(EXERCISE AIM): Although the data below holds other lines too, output only those from the line with "G53→Y overlaid on" up to and including the line with "The target was", exactly as they appear.

-- RECORDS TO PROCESS follows --

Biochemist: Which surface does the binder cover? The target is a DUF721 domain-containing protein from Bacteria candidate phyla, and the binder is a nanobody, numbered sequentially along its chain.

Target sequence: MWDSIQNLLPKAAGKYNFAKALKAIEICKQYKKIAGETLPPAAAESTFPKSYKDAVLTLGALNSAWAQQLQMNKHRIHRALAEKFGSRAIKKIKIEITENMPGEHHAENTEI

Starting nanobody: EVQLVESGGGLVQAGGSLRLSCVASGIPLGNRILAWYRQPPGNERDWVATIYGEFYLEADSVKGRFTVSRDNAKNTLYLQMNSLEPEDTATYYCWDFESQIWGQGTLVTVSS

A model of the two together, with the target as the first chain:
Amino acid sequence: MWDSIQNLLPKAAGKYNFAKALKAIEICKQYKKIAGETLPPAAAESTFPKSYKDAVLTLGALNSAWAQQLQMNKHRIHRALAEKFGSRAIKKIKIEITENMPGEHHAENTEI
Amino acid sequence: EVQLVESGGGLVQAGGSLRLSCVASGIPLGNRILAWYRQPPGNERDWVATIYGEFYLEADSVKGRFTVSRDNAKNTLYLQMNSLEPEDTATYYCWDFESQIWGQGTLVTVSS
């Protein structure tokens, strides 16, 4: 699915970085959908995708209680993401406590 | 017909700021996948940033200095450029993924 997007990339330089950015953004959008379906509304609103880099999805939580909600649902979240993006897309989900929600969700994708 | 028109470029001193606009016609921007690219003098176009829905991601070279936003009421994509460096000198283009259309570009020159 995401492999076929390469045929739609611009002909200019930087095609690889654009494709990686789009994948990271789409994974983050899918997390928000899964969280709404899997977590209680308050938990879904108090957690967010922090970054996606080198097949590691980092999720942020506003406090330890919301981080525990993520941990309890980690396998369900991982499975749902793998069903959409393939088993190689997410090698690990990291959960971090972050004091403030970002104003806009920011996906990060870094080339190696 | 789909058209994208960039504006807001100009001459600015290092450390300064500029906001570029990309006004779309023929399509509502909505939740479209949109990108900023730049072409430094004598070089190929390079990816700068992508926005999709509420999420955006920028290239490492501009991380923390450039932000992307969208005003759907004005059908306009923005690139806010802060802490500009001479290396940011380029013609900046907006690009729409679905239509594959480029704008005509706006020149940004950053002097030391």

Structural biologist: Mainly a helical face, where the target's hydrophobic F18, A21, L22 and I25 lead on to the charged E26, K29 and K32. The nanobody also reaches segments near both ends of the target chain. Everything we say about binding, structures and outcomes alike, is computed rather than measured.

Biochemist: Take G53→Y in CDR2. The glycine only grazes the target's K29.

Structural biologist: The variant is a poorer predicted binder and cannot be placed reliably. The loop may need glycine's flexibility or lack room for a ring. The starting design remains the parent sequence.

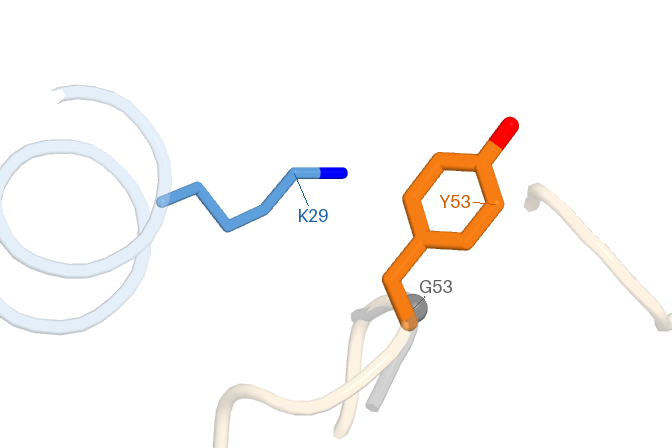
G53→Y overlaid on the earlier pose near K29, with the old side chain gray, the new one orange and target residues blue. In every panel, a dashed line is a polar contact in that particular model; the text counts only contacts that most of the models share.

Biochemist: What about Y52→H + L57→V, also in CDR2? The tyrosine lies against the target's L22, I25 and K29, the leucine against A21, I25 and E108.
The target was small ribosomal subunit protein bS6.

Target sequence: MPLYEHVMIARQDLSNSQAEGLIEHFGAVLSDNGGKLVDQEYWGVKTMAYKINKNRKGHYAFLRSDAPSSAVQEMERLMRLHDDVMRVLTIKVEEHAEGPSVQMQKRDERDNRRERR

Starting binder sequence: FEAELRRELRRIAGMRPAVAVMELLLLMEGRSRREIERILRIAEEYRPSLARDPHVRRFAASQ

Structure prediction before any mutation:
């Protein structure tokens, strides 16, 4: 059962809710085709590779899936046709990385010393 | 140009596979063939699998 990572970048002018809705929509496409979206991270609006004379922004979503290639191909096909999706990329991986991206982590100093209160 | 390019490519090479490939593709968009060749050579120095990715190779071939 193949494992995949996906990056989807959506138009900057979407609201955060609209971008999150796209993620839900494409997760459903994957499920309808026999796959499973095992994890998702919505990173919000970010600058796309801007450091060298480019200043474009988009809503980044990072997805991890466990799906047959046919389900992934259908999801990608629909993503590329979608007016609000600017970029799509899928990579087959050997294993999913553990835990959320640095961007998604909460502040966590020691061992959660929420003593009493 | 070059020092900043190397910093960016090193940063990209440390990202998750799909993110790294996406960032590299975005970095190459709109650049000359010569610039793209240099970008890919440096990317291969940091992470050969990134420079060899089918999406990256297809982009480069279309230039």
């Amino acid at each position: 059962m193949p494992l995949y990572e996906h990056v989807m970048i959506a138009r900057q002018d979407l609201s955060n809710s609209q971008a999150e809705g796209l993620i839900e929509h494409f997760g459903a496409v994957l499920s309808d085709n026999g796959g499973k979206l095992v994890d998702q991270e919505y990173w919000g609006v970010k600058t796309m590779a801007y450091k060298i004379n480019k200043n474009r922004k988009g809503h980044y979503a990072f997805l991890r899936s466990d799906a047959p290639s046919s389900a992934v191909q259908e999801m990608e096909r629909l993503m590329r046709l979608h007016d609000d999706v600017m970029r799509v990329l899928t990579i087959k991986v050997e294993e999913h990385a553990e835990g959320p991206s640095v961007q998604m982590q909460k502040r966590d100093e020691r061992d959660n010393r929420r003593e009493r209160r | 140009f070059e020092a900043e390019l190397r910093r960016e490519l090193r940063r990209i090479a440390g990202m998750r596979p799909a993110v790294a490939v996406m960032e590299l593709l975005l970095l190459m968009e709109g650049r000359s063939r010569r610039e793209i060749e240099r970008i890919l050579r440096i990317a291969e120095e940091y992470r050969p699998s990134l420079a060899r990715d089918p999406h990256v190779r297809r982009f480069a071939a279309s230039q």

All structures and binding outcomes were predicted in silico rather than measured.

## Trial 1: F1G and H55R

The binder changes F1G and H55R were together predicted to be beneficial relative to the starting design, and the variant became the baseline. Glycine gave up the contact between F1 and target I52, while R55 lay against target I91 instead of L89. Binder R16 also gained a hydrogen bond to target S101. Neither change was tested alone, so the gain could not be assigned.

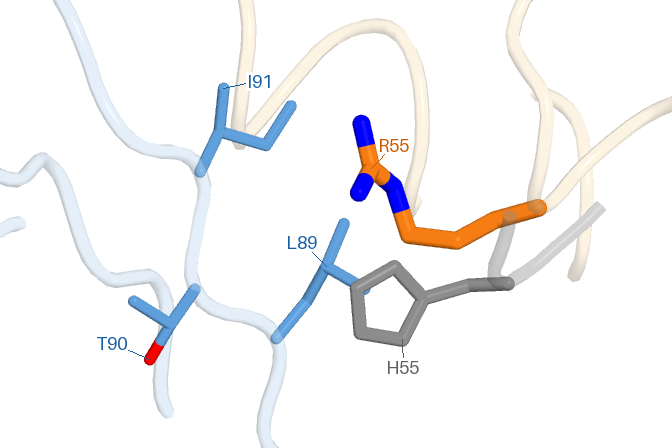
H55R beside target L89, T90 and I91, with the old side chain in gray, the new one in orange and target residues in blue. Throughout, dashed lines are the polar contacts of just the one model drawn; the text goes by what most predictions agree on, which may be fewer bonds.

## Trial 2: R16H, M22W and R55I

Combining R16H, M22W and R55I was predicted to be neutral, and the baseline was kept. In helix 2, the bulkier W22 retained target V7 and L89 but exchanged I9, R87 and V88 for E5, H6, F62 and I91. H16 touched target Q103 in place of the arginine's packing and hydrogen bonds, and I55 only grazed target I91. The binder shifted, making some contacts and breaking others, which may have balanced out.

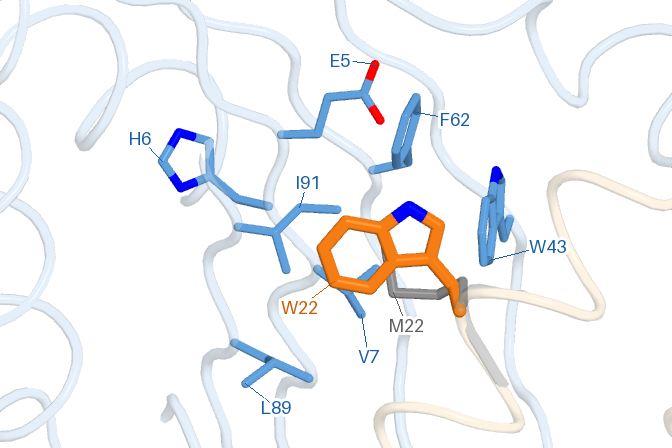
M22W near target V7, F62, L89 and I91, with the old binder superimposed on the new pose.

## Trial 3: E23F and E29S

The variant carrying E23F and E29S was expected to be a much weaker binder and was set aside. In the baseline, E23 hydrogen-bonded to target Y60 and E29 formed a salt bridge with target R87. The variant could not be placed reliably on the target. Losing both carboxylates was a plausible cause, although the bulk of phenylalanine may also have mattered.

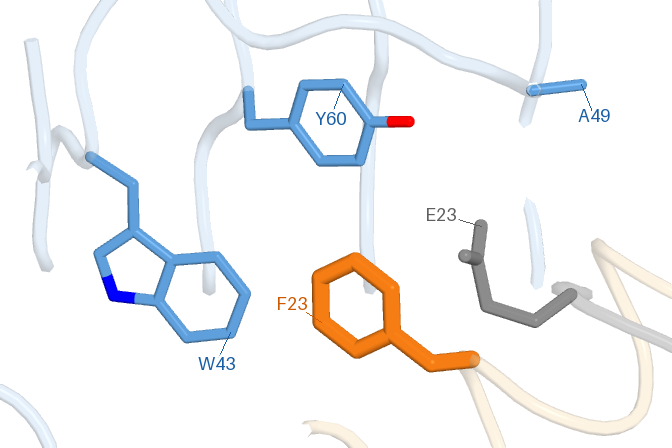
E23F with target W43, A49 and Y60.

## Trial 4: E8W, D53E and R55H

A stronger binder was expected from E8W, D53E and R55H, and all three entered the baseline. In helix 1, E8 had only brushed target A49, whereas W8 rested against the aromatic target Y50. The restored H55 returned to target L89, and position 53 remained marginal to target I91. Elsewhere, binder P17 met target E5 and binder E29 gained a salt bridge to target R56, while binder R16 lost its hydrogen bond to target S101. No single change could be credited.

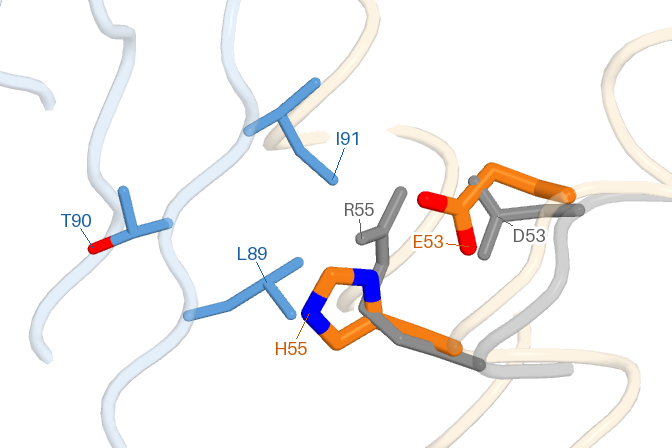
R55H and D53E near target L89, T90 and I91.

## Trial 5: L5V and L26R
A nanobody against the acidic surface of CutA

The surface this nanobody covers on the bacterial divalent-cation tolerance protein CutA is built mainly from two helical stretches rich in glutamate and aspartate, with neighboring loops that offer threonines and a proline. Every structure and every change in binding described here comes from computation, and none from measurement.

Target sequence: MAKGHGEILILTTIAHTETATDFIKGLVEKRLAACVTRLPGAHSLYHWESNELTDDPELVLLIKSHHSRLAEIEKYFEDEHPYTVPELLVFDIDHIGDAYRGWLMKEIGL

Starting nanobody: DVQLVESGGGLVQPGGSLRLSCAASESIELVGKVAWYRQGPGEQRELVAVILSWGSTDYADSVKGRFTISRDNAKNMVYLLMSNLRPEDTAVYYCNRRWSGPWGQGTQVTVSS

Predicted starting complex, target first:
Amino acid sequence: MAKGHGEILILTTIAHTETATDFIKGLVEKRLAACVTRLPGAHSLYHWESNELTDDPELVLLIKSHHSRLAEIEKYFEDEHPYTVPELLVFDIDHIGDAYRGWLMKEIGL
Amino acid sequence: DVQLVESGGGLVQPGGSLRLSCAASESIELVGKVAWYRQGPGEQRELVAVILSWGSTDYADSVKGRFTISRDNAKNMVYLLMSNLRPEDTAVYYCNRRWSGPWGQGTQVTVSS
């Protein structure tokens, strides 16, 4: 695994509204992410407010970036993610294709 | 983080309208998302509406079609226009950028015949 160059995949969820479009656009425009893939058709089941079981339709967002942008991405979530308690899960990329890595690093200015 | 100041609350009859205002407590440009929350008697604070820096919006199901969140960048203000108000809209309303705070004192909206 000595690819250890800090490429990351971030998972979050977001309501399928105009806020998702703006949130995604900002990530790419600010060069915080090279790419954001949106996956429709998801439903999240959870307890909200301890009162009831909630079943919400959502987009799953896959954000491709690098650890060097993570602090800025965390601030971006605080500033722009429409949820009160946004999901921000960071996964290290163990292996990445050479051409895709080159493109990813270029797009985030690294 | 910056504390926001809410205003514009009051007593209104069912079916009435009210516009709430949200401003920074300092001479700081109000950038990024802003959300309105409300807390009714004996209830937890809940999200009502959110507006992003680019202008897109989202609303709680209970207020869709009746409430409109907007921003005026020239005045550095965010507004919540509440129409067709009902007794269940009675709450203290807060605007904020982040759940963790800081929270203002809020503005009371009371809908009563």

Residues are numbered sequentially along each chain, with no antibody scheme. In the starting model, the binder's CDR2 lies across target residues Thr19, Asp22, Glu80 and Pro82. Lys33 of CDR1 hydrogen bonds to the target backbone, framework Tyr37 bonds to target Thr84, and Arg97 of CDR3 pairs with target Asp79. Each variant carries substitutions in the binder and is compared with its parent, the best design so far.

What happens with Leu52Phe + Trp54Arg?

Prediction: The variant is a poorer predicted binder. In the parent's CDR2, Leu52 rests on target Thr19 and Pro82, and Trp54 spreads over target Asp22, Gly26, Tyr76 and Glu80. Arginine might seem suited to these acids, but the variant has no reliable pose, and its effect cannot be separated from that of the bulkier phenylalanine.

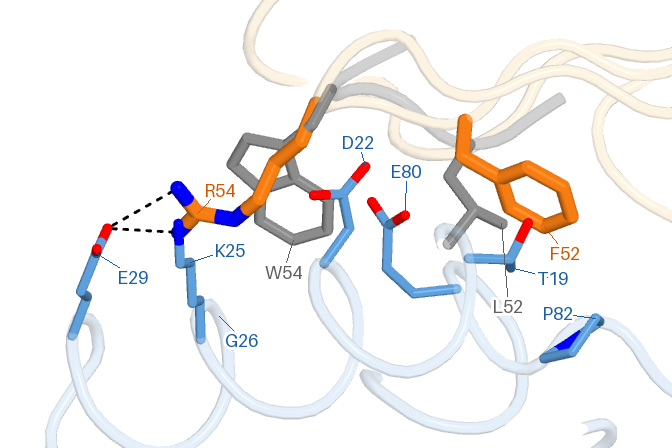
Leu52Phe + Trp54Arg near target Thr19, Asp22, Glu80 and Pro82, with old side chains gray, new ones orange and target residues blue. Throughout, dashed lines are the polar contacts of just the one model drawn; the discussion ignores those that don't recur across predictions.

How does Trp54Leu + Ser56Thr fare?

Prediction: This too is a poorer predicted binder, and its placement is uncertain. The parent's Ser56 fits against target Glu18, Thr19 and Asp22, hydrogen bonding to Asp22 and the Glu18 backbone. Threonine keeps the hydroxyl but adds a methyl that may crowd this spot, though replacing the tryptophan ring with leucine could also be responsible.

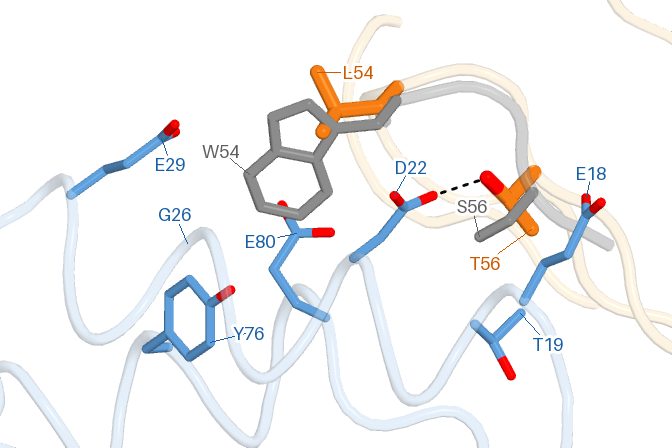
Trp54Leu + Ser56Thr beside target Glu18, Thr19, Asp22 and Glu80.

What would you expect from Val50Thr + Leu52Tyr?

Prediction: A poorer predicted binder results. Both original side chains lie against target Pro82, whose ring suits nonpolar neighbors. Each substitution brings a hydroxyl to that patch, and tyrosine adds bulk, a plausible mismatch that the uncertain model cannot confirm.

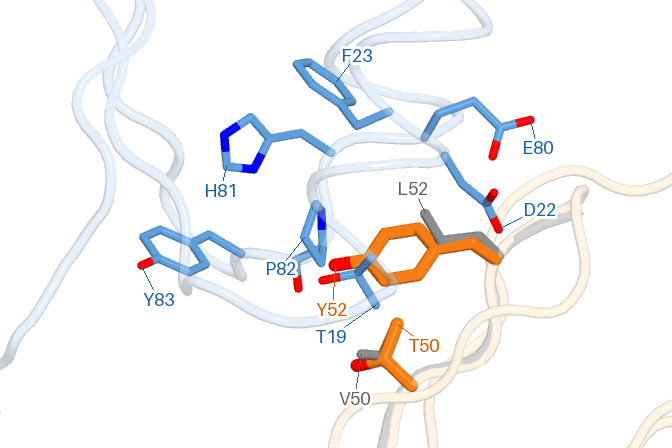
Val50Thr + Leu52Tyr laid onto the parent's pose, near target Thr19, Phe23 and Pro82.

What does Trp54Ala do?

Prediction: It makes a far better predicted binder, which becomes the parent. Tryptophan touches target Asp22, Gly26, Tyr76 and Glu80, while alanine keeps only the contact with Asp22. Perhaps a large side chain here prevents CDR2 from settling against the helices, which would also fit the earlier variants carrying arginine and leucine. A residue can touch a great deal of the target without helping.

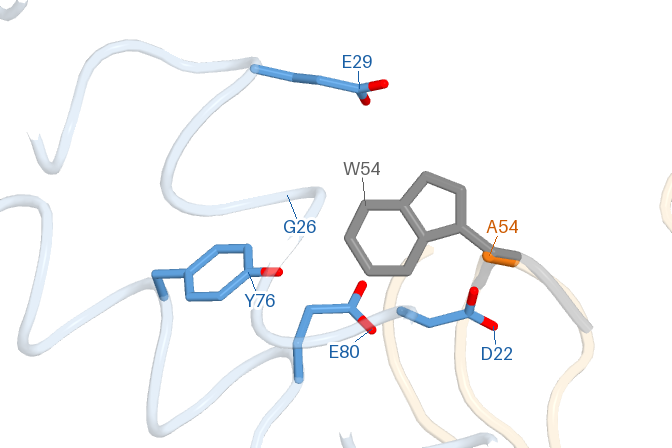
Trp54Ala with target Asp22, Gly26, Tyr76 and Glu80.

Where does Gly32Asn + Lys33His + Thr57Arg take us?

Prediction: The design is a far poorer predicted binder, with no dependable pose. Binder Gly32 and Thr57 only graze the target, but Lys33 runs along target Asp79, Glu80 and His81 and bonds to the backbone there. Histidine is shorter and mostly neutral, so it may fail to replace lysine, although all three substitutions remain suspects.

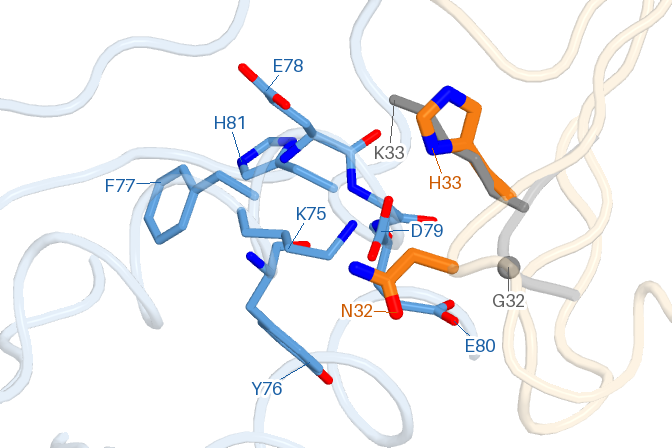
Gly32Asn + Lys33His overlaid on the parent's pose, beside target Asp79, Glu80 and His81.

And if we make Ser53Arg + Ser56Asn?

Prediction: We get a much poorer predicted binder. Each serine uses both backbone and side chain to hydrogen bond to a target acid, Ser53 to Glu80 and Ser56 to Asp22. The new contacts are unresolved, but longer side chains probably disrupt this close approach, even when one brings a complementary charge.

-- RECORDS TO PROCESS concluded --

(EXERCISE SOLUTION):
G53→Y overlaid on the earlier pose near K29, with the old side chain gray, the new one orange and target residues blue. In every panel, a dashed line is a polar contact in that particular model; the text counts only contacts that most of the models share.

Biochemist: What about Y52→H + L57→V, also in CDR2? The tyrosine lies against the target's L22, I25 and K29, the leucine against A21, I25 and E108.
The target was small ribosomal subunit protein bS6.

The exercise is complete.